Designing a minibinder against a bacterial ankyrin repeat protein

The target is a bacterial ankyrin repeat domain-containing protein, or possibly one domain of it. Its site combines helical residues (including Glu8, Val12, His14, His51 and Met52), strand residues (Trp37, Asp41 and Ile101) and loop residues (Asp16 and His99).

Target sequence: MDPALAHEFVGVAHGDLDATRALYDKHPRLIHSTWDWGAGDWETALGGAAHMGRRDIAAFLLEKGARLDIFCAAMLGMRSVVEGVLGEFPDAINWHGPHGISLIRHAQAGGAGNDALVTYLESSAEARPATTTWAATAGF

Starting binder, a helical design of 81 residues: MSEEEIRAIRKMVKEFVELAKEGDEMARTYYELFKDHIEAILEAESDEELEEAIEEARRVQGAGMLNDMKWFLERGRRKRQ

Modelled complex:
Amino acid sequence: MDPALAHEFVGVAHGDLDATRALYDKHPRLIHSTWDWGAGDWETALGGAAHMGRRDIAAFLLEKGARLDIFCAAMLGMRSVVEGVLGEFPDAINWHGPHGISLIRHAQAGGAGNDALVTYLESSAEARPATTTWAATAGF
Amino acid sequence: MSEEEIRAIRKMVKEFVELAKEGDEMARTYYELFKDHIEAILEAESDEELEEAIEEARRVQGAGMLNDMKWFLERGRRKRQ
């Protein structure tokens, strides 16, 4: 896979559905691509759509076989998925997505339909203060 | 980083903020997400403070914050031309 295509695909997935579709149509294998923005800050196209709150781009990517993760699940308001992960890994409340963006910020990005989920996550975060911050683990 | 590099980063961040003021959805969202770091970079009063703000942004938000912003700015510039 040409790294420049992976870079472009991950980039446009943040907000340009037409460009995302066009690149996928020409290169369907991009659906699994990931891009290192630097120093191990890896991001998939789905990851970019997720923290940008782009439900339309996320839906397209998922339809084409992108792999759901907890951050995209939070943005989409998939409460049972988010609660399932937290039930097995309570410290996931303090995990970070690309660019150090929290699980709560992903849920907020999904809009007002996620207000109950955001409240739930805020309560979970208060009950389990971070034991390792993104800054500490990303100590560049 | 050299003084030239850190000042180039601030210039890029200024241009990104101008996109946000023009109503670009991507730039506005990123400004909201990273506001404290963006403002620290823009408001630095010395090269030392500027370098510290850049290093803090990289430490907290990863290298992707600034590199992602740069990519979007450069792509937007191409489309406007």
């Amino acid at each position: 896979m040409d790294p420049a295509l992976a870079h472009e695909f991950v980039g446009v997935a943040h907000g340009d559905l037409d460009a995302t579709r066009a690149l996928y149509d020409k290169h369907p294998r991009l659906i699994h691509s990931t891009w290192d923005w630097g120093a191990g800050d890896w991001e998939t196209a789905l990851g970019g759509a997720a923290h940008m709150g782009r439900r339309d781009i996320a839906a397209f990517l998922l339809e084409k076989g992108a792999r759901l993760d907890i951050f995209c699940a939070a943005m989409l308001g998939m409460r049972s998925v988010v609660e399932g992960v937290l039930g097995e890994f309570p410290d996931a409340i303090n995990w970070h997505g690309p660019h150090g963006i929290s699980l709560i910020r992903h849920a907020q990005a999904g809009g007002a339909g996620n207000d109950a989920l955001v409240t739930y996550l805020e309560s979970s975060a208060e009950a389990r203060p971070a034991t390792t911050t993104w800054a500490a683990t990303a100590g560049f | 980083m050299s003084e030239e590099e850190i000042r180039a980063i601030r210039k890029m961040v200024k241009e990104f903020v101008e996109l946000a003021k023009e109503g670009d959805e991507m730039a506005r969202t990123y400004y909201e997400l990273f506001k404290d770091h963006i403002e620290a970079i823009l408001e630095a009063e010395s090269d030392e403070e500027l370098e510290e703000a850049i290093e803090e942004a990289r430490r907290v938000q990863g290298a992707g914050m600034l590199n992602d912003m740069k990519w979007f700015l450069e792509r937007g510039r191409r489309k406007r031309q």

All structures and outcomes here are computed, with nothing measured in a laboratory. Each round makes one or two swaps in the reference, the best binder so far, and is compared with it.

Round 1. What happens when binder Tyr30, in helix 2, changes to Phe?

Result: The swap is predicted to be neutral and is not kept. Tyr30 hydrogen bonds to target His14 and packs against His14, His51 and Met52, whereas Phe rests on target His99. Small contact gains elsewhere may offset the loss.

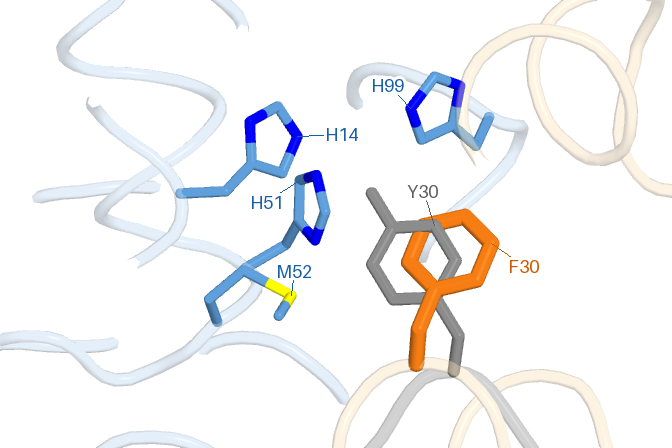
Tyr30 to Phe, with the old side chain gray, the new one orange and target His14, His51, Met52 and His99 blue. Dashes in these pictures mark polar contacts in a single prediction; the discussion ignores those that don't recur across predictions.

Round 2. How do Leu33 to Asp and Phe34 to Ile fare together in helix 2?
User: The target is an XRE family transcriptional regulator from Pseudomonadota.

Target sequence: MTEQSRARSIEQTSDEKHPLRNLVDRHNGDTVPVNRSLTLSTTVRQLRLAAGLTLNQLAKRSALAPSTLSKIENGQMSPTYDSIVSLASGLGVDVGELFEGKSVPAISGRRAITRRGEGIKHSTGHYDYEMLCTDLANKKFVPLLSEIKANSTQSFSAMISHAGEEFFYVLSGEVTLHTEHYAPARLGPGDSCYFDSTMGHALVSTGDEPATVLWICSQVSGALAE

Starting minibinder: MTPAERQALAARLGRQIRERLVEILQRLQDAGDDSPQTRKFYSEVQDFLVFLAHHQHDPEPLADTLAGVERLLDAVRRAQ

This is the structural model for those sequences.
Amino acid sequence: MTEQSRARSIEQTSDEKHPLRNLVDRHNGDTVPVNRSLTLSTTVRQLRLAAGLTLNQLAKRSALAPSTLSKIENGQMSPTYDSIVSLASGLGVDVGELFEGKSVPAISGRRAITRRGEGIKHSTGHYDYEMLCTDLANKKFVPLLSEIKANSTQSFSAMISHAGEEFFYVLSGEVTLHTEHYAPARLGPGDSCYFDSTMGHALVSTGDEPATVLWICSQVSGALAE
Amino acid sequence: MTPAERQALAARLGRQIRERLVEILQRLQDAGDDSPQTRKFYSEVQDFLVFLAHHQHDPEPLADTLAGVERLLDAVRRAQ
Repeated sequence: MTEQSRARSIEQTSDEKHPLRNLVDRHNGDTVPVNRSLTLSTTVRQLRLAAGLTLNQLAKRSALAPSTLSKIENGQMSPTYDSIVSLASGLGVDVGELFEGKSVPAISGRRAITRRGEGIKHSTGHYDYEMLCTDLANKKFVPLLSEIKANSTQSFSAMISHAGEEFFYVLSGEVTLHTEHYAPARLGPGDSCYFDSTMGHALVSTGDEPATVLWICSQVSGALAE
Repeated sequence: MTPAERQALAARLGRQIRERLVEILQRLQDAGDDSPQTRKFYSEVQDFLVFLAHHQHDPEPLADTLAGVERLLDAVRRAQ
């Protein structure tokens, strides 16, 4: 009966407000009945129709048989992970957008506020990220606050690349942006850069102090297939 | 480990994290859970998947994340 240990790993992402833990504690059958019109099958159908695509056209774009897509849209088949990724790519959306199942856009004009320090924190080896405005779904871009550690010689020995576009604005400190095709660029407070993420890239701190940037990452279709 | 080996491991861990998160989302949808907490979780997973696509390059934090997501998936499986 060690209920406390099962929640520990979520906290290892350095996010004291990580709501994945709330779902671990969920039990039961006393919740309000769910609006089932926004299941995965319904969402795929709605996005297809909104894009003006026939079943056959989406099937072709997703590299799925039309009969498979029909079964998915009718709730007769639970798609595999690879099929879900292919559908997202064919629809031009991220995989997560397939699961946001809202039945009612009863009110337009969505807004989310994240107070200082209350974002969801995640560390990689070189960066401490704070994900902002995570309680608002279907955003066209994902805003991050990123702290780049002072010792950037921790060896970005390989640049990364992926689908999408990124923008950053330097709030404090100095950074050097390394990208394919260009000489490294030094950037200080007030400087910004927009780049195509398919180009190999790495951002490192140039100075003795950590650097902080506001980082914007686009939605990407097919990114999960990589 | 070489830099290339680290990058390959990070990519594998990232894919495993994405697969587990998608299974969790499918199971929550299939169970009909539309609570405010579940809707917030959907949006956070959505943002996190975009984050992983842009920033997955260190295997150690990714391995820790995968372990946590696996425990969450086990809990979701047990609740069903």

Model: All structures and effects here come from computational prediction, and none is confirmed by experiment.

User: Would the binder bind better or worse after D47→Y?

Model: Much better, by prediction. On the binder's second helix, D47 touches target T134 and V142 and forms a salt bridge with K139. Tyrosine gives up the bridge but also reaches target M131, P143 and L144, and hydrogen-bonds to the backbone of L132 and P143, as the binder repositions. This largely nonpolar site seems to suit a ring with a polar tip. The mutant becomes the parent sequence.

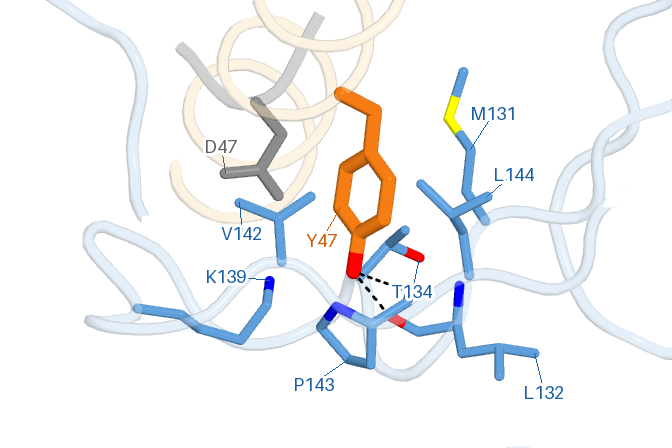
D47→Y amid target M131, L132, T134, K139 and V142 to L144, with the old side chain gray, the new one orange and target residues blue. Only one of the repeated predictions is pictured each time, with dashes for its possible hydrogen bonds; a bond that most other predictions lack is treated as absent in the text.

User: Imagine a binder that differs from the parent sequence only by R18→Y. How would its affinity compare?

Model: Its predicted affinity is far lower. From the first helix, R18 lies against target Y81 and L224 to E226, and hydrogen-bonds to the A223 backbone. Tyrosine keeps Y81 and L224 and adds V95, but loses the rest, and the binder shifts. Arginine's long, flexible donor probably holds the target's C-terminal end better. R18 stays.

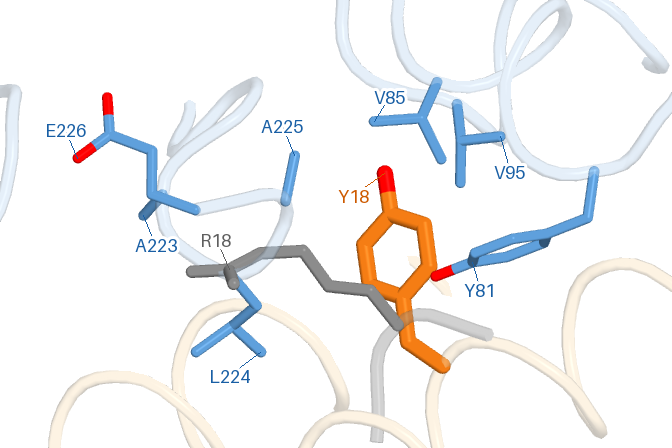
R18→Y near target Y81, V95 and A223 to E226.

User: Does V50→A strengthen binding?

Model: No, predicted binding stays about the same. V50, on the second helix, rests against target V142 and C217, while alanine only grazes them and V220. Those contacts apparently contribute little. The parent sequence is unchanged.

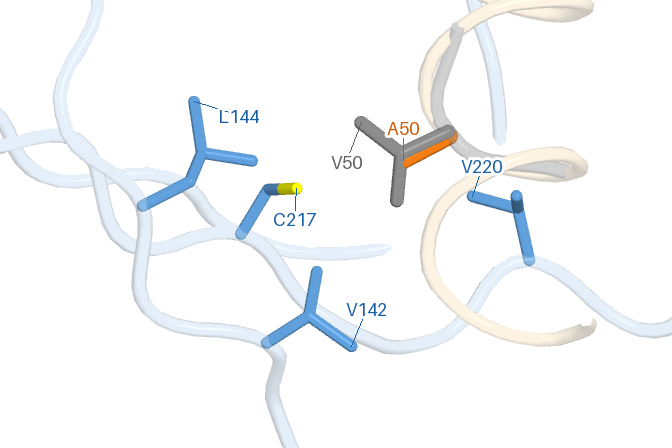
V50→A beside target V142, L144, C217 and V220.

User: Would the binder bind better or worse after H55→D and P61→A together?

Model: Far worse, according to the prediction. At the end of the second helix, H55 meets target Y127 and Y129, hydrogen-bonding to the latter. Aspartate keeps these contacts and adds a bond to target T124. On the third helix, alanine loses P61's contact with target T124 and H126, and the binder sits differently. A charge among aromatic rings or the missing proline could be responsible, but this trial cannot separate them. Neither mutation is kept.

* * * * * * * * *

→ **Work request**: For every line of the records with the string "MDPALAHEFVGVAHGDLDATRALYDKHPRLIHSTWDWGAGDWETALGGAAHMGRRDIAAFLLEKGARLDIFCAAMLGMRSVVEGVLGEFPDAINWHGPHGISLIRHAQAGGAGNDALVTYLESSAEARPATTTWAATAGF", add one to a tally; give the final tally alone.

→ **Solution for this exercise**: 2